В разоренном городе удалось отыскать единственную прачку, которая выстирала мундир генерала, вывела с него пятна от крови и травы и почти незаметно зачинила то место в правом боку, где мундир был продран штыком. Очень вежливый офицер в адъютантском мундире провел беседу с генералом, тактично избегая тех тем, которые можно было бы трактовать как военную тайну, и поинтересовался, в какое место его превосходительство пожелал бы быть направленным для пребывания в плену.
— Смоленск, видите ли, слишком разрушен, и вам нельзя здесь долее находиться, — сказал адъютант.
— На ваше усмотрение, — отвечал генерал. — А впрочем, если у меня есть выбор, то я хотел бы, чтобы это было не в Польше. А желательно где-нибудь поближе к России, скажем, в Пруссии.
— Что скажете насчет Кенигсберга? Вам там будет покойно.

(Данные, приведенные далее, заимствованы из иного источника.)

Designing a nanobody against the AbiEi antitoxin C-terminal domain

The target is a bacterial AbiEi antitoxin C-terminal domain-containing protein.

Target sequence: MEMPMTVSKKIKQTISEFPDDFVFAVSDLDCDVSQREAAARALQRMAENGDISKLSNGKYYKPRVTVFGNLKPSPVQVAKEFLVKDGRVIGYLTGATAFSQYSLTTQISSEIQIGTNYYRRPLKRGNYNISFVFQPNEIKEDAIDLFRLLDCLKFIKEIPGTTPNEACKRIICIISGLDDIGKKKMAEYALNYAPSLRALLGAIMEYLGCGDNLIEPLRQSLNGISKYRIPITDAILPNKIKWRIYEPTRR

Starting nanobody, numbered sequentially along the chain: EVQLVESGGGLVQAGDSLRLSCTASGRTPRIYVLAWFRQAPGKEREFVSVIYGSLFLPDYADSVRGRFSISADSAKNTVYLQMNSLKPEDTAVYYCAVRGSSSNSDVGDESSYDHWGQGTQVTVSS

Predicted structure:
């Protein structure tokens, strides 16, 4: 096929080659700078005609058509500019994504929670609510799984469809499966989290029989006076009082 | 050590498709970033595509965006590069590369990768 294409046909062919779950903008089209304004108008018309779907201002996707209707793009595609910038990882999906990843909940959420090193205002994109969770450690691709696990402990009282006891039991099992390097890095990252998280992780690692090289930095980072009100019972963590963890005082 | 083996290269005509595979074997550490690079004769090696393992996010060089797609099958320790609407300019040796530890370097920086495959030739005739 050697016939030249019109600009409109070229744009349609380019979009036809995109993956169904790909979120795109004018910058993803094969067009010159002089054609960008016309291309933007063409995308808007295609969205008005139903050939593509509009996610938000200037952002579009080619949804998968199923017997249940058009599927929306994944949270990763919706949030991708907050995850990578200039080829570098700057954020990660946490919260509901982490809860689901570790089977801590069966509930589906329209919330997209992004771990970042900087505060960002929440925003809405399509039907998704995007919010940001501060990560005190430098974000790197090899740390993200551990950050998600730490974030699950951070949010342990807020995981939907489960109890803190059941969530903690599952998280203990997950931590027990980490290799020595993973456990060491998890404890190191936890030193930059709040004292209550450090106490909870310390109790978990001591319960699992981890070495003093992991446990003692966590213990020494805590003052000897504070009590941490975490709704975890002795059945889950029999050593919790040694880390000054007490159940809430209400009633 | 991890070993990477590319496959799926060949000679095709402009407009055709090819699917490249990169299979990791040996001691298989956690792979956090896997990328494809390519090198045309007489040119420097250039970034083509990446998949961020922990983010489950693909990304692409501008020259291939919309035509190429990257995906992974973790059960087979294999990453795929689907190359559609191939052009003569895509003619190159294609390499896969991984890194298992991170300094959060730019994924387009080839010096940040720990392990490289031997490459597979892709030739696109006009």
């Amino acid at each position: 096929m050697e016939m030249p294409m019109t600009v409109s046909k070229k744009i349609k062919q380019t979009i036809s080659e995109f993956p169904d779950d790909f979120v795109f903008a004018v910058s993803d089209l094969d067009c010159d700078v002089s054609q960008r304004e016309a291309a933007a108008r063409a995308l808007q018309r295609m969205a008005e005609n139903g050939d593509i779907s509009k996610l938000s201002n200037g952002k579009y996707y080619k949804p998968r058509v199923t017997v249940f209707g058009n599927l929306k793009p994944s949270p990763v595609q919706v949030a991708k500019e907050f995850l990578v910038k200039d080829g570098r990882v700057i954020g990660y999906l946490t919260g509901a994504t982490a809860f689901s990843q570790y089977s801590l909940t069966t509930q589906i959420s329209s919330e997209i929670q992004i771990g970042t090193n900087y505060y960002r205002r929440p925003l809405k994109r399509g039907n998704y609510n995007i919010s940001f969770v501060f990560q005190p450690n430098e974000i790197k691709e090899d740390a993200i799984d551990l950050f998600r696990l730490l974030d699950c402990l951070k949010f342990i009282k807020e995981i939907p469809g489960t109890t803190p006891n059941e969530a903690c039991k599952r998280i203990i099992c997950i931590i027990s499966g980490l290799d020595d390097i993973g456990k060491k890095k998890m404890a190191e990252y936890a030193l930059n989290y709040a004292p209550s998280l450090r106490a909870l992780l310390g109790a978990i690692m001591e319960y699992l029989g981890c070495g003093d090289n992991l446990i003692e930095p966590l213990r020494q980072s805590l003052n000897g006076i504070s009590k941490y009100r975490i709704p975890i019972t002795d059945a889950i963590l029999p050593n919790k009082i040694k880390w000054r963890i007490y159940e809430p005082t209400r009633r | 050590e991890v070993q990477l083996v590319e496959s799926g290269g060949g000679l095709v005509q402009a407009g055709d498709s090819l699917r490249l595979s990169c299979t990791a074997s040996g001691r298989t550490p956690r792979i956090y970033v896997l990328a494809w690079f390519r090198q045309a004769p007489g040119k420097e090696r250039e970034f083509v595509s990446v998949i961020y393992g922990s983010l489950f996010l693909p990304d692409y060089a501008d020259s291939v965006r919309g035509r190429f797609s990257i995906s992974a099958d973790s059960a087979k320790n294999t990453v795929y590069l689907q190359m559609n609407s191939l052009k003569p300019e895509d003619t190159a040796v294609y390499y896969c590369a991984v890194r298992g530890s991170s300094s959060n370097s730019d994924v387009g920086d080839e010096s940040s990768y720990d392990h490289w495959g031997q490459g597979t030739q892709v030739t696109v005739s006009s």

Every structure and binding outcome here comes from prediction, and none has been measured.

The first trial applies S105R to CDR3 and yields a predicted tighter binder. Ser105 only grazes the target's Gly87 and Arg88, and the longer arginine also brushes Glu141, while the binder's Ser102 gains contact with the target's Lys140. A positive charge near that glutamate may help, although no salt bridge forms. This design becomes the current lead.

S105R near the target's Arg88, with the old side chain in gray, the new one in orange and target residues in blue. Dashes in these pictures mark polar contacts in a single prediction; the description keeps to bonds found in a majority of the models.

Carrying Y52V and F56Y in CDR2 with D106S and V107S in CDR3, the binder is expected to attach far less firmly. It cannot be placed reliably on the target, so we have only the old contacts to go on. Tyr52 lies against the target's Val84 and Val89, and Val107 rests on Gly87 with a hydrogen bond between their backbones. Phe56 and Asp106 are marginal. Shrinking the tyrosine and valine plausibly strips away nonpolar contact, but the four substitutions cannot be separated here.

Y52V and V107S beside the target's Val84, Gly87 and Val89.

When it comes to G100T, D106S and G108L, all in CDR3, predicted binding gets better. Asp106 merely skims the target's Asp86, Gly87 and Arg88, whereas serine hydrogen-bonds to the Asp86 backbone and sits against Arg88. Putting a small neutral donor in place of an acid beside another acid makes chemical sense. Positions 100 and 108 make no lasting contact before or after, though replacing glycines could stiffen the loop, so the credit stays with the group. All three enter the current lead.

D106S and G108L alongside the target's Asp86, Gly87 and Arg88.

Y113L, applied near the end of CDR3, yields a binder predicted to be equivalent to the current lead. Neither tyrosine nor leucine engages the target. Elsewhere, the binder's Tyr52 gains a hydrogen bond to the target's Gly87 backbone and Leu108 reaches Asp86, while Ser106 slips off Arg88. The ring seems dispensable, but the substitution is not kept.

— Отлично. Пусть будет Кенигсберг.
— В плену вам понадобятся деньги, чтобы не быть ни в чем стесненным. И я бы мог ссудить вам указанную вами сумму.

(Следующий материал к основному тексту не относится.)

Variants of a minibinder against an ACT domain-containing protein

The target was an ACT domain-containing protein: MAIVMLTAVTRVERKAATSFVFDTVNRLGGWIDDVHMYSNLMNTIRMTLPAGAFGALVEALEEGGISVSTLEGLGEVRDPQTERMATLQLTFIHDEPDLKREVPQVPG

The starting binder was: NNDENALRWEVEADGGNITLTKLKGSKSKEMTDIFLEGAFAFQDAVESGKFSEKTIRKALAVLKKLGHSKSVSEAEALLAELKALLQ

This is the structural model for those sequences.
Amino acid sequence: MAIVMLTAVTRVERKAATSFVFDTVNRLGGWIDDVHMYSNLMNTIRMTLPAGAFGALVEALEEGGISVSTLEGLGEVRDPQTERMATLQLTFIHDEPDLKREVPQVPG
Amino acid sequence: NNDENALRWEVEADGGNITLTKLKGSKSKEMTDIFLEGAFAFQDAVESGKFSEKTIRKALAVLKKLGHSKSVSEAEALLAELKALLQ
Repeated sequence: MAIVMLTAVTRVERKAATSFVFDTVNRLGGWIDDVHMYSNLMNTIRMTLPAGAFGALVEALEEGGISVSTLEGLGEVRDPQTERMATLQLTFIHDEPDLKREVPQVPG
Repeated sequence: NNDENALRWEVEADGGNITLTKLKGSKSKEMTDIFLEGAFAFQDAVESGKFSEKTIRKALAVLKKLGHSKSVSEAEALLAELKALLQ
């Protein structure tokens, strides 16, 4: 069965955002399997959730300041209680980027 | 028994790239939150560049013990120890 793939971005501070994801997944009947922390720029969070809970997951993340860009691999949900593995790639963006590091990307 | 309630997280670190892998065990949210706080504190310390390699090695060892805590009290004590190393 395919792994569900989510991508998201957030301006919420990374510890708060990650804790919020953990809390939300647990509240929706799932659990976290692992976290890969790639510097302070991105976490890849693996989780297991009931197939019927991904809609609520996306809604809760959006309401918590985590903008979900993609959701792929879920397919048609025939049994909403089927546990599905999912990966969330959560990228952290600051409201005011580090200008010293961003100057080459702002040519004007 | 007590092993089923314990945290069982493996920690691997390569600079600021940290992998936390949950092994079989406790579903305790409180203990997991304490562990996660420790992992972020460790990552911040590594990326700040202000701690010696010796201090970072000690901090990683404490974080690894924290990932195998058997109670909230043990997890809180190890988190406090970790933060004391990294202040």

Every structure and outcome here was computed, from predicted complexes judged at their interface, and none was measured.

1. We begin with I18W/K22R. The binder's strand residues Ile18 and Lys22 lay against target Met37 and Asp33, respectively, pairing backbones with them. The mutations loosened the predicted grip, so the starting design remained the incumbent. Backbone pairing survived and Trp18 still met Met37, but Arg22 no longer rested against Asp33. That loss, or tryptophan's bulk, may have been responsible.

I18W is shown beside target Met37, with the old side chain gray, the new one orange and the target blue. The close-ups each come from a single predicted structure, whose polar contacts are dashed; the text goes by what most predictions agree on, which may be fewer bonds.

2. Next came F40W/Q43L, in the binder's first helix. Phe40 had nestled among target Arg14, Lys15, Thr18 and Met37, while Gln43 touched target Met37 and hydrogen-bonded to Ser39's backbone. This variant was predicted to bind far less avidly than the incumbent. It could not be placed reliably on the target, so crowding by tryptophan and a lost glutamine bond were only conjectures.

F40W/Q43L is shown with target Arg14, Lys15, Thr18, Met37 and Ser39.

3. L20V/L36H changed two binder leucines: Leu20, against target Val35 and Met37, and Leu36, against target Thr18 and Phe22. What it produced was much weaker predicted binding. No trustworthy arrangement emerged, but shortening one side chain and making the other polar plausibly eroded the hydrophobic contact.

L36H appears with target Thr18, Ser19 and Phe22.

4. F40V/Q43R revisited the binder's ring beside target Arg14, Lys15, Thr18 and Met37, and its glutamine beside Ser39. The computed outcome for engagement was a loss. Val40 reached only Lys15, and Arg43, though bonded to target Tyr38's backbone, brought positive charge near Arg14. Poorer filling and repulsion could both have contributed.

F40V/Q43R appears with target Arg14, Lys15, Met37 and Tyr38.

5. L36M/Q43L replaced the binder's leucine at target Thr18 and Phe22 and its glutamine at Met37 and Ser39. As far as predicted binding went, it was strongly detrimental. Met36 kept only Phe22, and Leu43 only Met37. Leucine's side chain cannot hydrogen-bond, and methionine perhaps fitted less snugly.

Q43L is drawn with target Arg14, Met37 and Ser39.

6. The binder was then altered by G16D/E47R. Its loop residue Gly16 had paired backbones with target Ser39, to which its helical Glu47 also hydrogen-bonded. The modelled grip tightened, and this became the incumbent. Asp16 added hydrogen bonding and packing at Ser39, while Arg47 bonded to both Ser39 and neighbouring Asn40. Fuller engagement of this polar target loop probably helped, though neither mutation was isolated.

— Каким же образом я могу ее вернуть?
— О, не беспокойтесь! Через десять дней мы победим… то есть война будет кончена, и вы можете написать своим родственникам, чтобы прислали деньги по почте.
— Боюсь, это может произойти не так скоро, как вам кажется, а, впрочем, с меня хватило бы сотни червонных.
Закатив глаза, адъютант сделал вычисление в уме.
— Отлично, на наши деньги это будет тысяча двести франков. Изволите написать расписку?
День шел за днем, швы на голове начинали затягиваться, воспаление от штыковой раны в боку, кажется, спадало. Генерал проводил целые дни в чтении, сне, прогулках под присмотром молчаливого вахмистра, единственного здесь угрюмого человека, который производил впечатление глухонемого, да непрерывных встречах с визитерами. Это чрезмерное радушие казалось ему подозрительным, словно его откармливали на убой. И вот, на седьмой день плена генералу объявили, что его ожидает император.
Во дворе бывшего губернаторского дома, где расположился Наполеон, толпились рослые гвардейцы в своих знаменитых огромных шапках, сновали генералы и офицеры разных цветов и родов войск. По обе стороны входа верхом на огромных конях сидели усатые великаны в сверкающих панцирях с обнаженными палашами в руках. Если бы кони этих истуканов время от времени не вздрагивали, отгоняя от себя хвостом липнущих оводов, то их можно было принять за фигуры музейных экспонатов.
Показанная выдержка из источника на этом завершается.